Lovely. Just what we needed. Three hours standing in line with a two year old.
After a wonderful week in England it was another three hour wait in line for our flight back to Vancouver.
After standing for three hours to check our bags, then having our shoes inspected for bombs (the only ones they might find at that stage were stink bombs), and inspecting my son's bottle of milk for explosives, scanning my nether regions for anything else that might explode, hauling me out of the security lineup to swab my hands for explosive residue causing everyone to stare at me like I was a criminal, finding several bottles of water in our carry-on bags after we told security we didn't have any liquids, and then pronouncing my name wrong when they welcomed me on board you could understand why I was a bit shifty.
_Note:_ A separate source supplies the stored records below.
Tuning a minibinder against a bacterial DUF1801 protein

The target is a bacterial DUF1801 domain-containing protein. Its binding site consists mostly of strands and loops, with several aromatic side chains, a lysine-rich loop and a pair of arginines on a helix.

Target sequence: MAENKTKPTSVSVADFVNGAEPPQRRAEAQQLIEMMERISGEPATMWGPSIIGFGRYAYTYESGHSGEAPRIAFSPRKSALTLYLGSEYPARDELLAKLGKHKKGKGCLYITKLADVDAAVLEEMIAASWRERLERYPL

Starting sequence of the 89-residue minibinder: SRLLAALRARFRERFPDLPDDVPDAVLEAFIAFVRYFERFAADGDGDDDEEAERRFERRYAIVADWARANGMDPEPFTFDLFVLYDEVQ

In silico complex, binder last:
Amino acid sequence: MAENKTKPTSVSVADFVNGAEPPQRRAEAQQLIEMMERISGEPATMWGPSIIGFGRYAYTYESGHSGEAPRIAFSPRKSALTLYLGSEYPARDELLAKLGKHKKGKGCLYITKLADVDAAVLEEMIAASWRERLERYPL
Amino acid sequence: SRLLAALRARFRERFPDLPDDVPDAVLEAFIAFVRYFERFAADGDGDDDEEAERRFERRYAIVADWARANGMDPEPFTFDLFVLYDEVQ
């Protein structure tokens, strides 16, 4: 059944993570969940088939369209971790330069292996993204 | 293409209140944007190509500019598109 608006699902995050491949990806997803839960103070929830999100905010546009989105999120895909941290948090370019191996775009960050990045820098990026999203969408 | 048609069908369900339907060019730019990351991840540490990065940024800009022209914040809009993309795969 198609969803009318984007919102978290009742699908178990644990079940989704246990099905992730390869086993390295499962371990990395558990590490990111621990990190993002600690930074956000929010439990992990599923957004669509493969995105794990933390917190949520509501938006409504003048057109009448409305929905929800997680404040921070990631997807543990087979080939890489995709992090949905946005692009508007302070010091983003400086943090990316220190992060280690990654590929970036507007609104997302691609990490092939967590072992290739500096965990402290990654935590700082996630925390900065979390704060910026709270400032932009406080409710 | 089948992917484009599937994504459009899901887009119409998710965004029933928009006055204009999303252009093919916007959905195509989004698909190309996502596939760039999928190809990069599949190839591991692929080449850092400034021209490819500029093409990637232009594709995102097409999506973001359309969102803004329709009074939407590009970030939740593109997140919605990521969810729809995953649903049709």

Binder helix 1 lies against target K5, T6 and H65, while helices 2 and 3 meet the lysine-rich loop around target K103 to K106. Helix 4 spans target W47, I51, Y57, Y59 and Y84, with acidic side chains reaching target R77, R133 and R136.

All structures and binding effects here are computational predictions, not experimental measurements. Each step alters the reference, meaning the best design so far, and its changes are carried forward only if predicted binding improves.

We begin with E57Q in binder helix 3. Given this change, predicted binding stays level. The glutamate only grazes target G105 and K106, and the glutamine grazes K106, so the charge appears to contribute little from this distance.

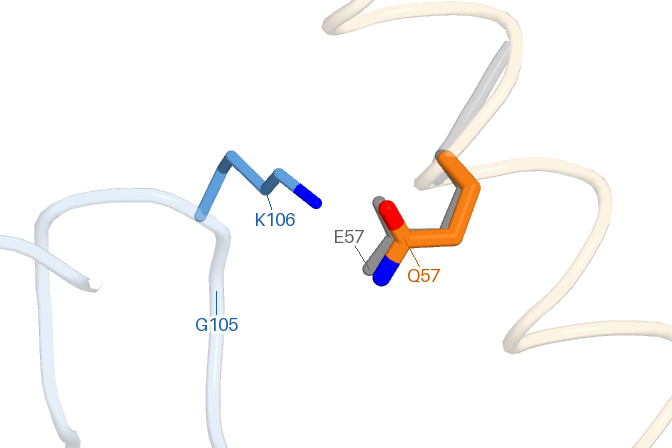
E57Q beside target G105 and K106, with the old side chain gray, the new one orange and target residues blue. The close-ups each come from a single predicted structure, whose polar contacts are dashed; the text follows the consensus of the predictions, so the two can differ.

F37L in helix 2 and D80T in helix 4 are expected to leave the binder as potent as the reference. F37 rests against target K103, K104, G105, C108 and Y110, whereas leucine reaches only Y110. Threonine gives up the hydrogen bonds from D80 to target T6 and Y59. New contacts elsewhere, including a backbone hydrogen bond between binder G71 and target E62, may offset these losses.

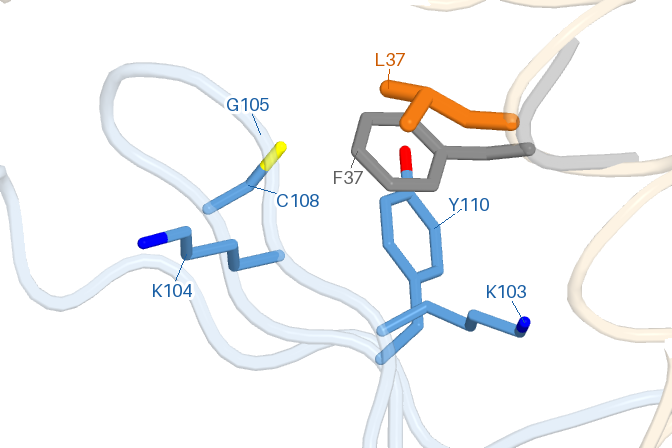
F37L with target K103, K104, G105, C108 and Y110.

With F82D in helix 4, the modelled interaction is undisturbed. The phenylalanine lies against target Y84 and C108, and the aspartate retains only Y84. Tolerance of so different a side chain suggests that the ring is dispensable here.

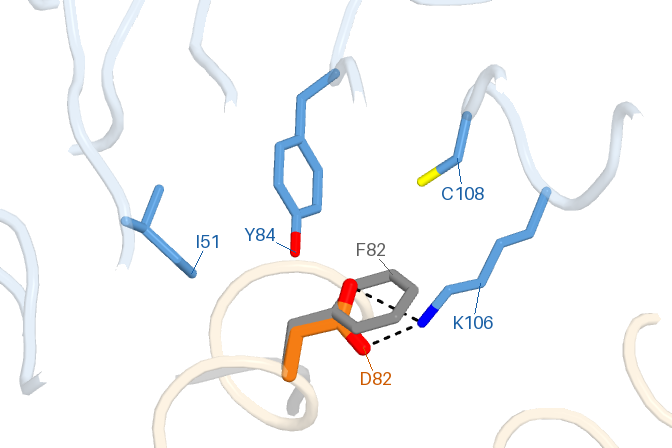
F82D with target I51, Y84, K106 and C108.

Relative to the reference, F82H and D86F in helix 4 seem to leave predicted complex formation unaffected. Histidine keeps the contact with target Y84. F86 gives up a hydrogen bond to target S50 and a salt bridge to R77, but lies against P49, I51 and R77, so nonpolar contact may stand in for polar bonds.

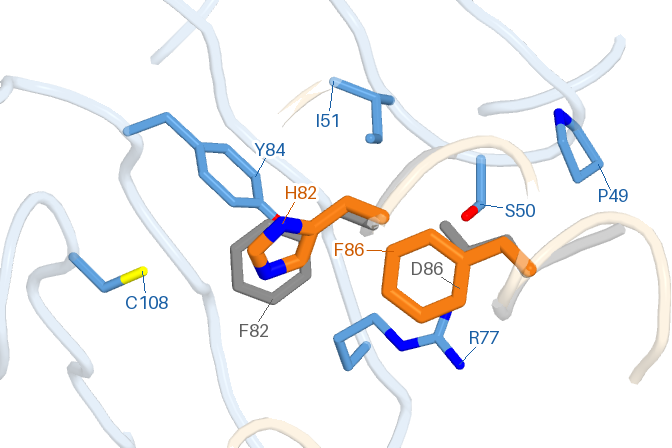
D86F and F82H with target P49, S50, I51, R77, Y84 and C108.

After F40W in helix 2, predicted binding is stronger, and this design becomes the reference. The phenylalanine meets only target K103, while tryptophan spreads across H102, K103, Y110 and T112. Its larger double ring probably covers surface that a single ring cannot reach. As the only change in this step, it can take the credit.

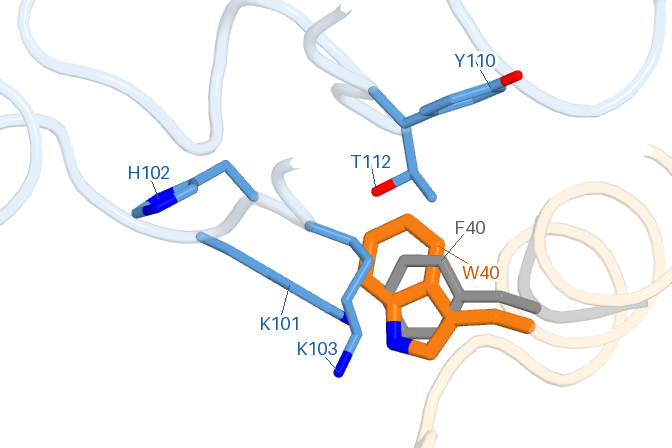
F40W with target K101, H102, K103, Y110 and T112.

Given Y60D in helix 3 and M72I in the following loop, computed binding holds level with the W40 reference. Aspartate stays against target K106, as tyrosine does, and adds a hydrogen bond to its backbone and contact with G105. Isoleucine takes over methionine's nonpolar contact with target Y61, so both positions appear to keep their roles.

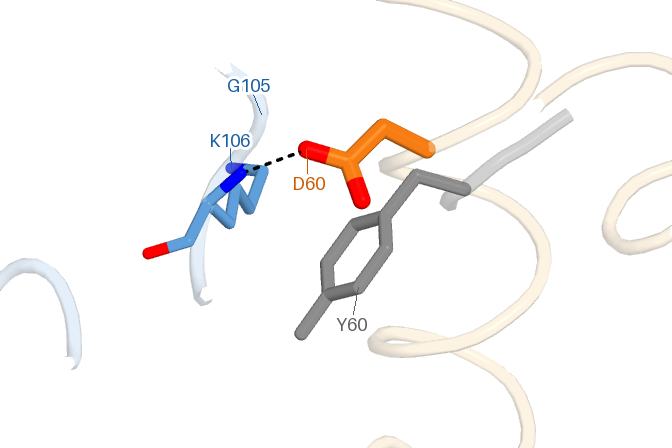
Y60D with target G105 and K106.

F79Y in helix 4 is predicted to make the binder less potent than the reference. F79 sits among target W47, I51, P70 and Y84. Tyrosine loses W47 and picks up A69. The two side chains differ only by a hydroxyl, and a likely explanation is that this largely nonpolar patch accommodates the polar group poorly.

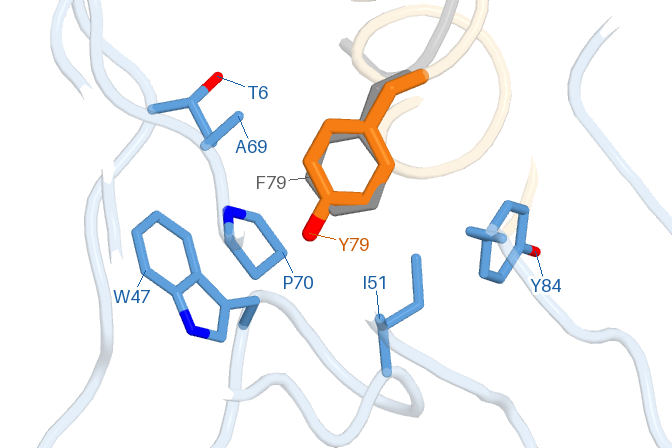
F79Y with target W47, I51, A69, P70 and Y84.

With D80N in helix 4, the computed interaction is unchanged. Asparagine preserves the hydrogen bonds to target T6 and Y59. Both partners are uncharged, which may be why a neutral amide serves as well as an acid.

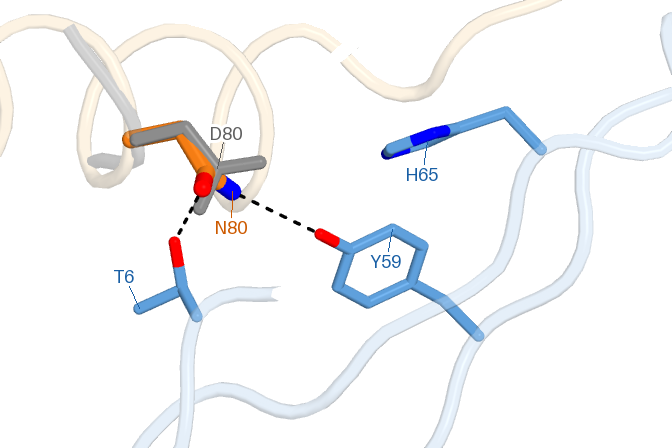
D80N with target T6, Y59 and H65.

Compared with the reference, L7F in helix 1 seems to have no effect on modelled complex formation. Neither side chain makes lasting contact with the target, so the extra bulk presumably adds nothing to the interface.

Now I consider myself to be a so-so flyer, but with all the checks and standing in line it doesn't help the experience one bit. Neither do the odd-shaped and narrow seats on the plane.
However, I get on the plane and do what I have to do.
I might not dislike it so much if the seats were in any way appropriate for sitting in, especially after the security hell I just went through. Yeah the seats may be OK for an hour or so, as long as you don't weigh more than 180 pounds and if you have really short legs for your height, but if you have to go on any sort of a longer flight and are of average or larger size it is a real pain, in the neck, the legs, the butt and the back.
Trying to get comfortable for a transcontinental flight is like jumping into a bag of cats and having someone play the soundtrack from Cujo.
I could probably handle the tiny leg room and the arm rests leaving red marks on my ribs, but it is my total inability to sleep on a plane that kills me.
To make matters worse, when I am on these flights I am accompanied by my wife and nine-year-old son, neither of whom seems to have enough room in their seats even though both of them is only about half my size.
On the way back from England - after everyone had ploughed their way through the wonderfully appetizing airplane food and had subsequently fallen asleep - me, being the insomniac that I am, was getting more and more agitated because I was so uncomfortable in my seat and there was absolutely no way I could fall asleep.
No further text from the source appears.